## Instructions to follow
Please count the lines in the data below that mention the word "Every", then give only the total.
Start of Records shown
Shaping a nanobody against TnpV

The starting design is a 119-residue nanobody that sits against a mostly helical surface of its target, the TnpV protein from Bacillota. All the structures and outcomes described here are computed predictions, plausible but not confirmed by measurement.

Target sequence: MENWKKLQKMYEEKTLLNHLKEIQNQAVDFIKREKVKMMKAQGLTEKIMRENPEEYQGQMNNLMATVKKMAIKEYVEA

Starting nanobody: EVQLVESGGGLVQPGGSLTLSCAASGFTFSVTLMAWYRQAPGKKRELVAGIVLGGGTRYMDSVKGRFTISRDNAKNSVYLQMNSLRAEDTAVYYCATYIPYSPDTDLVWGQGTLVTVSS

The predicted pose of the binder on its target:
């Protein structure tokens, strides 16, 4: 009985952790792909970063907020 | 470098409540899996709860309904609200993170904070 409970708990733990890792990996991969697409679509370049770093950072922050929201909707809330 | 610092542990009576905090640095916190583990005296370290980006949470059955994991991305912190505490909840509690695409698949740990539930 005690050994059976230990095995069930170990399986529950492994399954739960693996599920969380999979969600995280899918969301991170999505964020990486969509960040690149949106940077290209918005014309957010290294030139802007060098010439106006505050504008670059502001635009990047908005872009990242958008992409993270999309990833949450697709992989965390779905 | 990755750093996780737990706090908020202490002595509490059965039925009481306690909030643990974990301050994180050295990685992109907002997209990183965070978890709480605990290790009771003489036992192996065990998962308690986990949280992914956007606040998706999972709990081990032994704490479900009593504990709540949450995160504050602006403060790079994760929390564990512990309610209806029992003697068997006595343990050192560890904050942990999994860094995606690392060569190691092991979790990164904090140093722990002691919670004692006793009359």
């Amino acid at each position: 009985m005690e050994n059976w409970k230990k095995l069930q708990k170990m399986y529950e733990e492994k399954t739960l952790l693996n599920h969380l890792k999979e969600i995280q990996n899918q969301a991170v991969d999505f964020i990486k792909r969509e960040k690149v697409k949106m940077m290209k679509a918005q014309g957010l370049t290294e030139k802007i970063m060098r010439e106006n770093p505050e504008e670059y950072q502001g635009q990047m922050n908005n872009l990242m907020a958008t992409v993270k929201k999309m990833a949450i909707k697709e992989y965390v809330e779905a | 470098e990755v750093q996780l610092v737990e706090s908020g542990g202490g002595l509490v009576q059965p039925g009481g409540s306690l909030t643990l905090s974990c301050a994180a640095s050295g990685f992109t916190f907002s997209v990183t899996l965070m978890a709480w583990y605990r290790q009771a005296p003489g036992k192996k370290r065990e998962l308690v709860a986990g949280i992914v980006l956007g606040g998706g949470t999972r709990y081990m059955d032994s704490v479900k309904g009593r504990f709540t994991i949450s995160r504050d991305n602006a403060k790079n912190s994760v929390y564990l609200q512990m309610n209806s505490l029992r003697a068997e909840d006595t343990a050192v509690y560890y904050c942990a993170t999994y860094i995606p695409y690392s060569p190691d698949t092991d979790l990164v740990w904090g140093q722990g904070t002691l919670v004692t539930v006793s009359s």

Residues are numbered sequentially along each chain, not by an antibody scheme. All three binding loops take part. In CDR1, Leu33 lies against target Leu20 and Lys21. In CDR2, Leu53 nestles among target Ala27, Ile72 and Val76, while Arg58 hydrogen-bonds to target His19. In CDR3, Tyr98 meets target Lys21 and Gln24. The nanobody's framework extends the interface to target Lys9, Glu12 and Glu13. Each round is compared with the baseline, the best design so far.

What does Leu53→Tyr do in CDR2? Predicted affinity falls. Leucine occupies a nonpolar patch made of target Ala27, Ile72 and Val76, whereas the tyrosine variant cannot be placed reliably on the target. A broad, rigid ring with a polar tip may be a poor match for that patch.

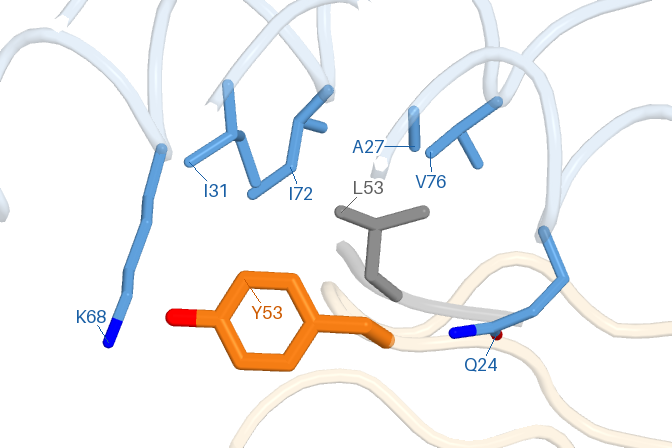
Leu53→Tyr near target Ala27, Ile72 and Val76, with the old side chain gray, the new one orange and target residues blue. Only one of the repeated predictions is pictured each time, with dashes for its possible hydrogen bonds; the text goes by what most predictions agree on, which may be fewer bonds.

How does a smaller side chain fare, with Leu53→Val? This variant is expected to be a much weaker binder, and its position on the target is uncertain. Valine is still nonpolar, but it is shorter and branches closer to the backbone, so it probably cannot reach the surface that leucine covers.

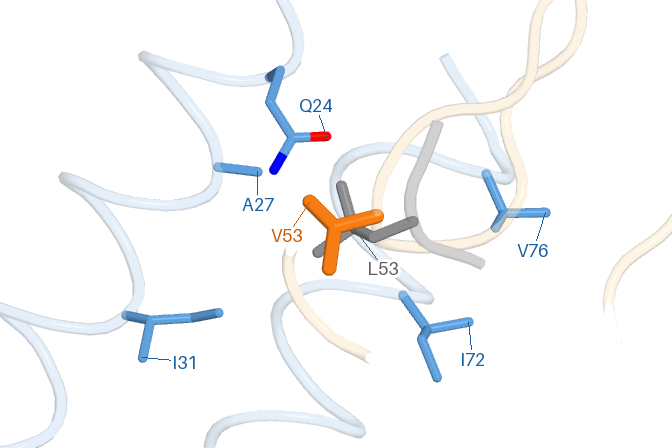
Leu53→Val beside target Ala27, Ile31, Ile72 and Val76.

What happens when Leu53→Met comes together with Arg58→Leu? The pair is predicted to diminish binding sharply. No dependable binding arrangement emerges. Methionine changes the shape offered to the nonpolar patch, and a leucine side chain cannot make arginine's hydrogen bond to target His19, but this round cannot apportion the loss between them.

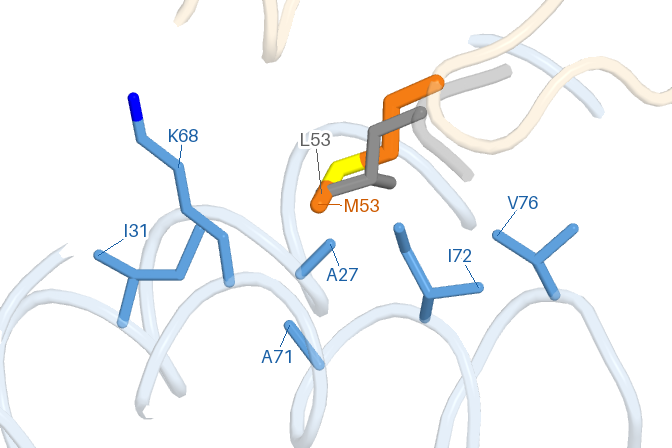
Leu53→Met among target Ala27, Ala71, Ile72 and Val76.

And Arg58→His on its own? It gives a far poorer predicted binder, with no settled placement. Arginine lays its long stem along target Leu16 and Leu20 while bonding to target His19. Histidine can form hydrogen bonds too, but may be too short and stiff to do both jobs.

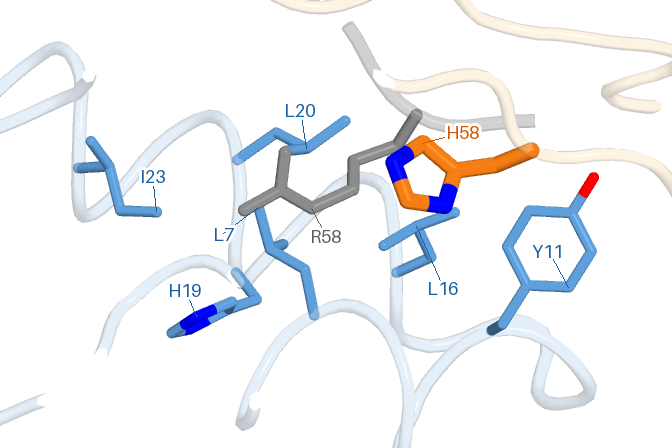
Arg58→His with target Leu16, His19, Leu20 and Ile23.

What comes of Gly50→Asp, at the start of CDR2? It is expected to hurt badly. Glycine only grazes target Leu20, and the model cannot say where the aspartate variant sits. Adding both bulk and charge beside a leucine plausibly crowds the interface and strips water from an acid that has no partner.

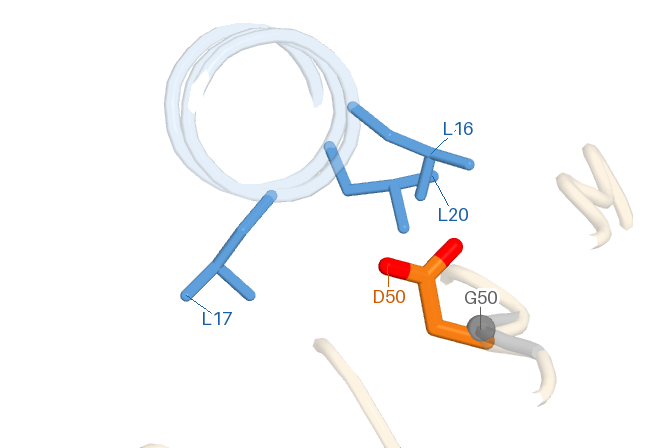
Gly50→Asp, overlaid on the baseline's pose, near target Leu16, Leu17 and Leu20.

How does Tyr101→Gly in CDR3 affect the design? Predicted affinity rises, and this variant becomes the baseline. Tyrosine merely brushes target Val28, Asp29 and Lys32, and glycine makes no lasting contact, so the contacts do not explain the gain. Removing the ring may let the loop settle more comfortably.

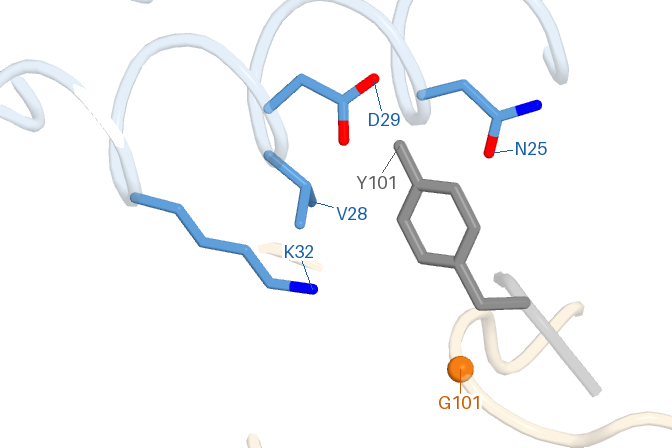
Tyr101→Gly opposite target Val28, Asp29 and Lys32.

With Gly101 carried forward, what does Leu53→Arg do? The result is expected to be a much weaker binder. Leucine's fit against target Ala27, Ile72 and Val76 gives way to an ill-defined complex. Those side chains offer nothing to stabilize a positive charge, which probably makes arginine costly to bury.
End of Records shown
Start of Records shown
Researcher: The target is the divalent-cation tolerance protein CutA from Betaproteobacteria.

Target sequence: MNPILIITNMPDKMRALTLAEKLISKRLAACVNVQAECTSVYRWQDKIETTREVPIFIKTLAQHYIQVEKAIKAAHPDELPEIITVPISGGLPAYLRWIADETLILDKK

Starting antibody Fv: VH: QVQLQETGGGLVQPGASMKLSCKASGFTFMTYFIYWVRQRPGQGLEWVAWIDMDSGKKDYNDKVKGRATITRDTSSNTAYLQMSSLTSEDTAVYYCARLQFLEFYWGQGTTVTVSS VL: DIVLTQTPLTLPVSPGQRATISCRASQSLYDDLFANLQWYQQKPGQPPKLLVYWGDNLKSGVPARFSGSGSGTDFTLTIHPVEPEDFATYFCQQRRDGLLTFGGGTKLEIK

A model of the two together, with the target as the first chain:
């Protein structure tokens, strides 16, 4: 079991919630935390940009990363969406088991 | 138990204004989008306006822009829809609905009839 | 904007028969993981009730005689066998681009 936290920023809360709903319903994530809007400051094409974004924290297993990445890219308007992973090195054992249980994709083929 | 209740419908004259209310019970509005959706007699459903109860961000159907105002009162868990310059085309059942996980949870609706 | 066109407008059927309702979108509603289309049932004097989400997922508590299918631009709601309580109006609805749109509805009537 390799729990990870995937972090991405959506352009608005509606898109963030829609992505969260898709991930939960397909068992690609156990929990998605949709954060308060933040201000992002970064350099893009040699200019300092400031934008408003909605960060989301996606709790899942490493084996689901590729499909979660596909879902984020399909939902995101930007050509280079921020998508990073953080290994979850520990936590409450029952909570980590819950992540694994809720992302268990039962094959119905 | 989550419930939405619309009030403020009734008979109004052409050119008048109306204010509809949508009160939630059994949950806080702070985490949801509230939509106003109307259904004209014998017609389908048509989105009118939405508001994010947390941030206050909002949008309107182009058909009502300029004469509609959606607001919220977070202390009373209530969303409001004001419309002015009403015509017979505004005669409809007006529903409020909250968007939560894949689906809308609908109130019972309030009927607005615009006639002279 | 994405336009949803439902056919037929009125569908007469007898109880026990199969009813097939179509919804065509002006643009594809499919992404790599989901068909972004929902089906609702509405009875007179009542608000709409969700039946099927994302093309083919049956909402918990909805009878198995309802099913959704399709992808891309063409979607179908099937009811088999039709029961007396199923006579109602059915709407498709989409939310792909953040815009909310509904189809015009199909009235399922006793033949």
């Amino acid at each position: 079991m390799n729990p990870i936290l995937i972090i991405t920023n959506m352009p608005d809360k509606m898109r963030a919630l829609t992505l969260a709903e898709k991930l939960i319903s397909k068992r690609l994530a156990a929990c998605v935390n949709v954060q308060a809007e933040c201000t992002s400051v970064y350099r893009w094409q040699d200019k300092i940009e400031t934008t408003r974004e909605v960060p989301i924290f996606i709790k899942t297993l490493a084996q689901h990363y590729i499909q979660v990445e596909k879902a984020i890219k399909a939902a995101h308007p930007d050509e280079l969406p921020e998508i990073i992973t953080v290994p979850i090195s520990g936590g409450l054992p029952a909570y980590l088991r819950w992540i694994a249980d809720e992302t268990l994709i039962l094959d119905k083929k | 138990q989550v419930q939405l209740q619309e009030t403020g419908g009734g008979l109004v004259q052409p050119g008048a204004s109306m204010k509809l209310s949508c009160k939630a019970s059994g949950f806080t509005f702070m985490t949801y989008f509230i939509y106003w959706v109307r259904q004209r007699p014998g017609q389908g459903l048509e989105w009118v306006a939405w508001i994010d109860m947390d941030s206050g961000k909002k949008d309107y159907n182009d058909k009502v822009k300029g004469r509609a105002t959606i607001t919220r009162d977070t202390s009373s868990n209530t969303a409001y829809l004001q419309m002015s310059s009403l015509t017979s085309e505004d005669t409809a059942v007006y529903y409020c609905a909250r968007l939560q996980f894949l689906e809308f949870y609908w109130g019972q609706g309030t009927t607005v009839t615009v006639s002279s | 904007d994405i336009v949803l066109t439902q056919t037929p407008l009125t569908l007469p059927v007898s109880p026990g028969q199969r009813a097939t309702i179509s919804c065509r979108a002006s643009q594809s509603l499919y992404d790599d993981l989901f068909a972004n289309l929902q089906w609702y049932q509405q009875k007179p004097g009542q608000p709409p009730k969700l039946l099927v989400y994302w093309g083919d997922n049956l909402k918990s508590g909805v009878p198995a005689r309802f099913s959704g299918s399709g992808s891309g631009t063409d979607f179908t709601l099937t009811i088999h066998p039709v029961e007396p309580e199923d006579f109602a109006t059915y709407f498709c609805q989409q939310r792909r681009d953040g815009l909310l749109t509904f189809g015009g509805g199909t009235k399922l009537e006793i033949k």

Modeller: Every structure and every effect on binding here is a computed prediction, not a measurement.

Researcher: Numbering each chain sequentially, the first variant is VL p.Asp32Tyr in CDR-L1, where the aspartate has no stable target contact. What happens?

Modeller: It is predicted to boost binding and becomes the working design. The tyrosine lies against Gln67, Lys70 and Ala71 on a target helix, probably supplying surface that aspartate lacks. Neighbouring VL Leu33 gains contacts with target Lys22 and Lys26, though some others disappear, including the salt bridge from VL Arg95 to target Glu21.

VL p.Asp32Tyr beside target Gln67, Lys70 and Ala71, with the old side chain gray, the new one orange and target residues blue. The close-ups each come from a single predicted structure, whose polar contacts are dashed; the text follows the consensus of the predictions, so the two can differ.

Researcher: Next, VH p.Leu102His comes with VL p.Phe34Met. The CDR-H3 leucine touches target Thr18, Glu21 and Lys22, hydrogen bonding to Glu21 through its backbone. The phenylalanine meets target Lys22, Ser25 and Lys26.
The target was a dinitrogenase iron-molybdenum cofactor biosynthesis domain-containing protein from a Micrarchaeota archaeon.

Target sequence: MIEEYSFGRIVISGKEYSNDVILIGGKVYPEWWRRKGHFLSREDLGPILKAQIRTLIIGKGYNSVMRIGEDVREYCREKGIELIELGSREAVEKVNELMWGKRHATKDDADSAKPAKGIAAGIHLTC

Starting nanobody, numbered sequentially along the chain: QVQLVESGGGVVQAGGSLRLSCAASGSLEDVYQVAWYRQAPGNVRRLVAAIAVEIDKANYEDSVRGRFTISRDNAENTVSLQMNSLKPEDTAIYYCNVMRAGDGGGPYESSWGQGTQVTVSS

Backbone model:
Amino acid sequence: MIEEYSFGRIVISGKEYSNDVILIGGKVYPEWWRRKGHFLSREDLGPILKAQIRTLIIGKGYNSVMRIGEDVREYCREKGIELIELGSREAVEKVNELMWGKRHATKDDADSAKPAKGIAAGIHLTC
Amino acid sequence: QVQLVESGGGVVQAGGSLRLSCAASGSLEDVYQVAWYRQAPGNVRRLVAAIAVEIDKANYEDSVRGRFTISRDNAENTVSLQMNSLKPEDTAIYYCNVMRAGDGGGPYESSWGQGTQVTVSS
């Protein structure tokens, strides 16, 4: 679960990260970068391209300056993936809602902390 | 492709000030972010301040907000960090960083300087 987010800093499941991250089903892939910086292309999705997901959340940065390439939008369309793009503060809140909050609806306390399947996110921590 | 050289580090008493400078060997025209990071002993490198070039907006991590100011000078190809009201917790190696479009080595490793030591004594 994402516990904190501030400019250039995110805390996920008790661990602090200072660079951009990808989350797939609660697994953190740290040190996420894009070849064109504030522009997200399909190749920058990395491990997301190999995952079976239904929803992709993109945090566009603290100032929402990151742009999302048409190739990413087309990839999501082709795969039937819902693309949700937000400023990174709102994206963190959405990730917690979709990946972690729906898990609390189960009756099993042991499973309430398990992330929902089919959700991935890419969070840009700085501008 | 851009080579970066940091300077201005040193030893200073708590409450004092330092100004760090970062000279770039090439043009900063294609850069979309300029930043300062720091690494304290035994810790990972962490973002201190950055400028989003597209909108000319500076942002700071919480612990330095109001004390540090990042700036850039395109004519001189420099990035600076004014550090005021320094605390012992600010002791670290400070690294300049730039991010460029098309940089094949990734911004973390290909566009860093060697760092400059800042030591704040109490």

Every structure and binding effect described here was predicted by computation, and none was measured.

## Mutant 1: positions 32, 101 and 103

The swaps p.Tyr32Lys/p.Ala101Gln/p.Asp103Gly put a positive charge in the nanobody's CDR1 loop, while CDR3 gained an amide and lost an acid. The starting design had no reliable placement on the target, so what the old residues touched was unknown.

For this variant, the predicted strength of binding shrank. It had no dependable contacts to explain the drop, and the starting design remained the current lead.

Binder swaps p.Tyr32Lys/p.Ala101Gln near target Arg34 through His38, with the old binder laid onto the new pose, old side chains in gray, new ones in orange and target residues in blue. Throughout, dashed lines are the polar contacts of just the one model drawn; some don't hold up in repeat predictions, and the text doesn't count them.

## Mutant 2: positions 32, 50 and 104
End of Records shown
## Expected answer
2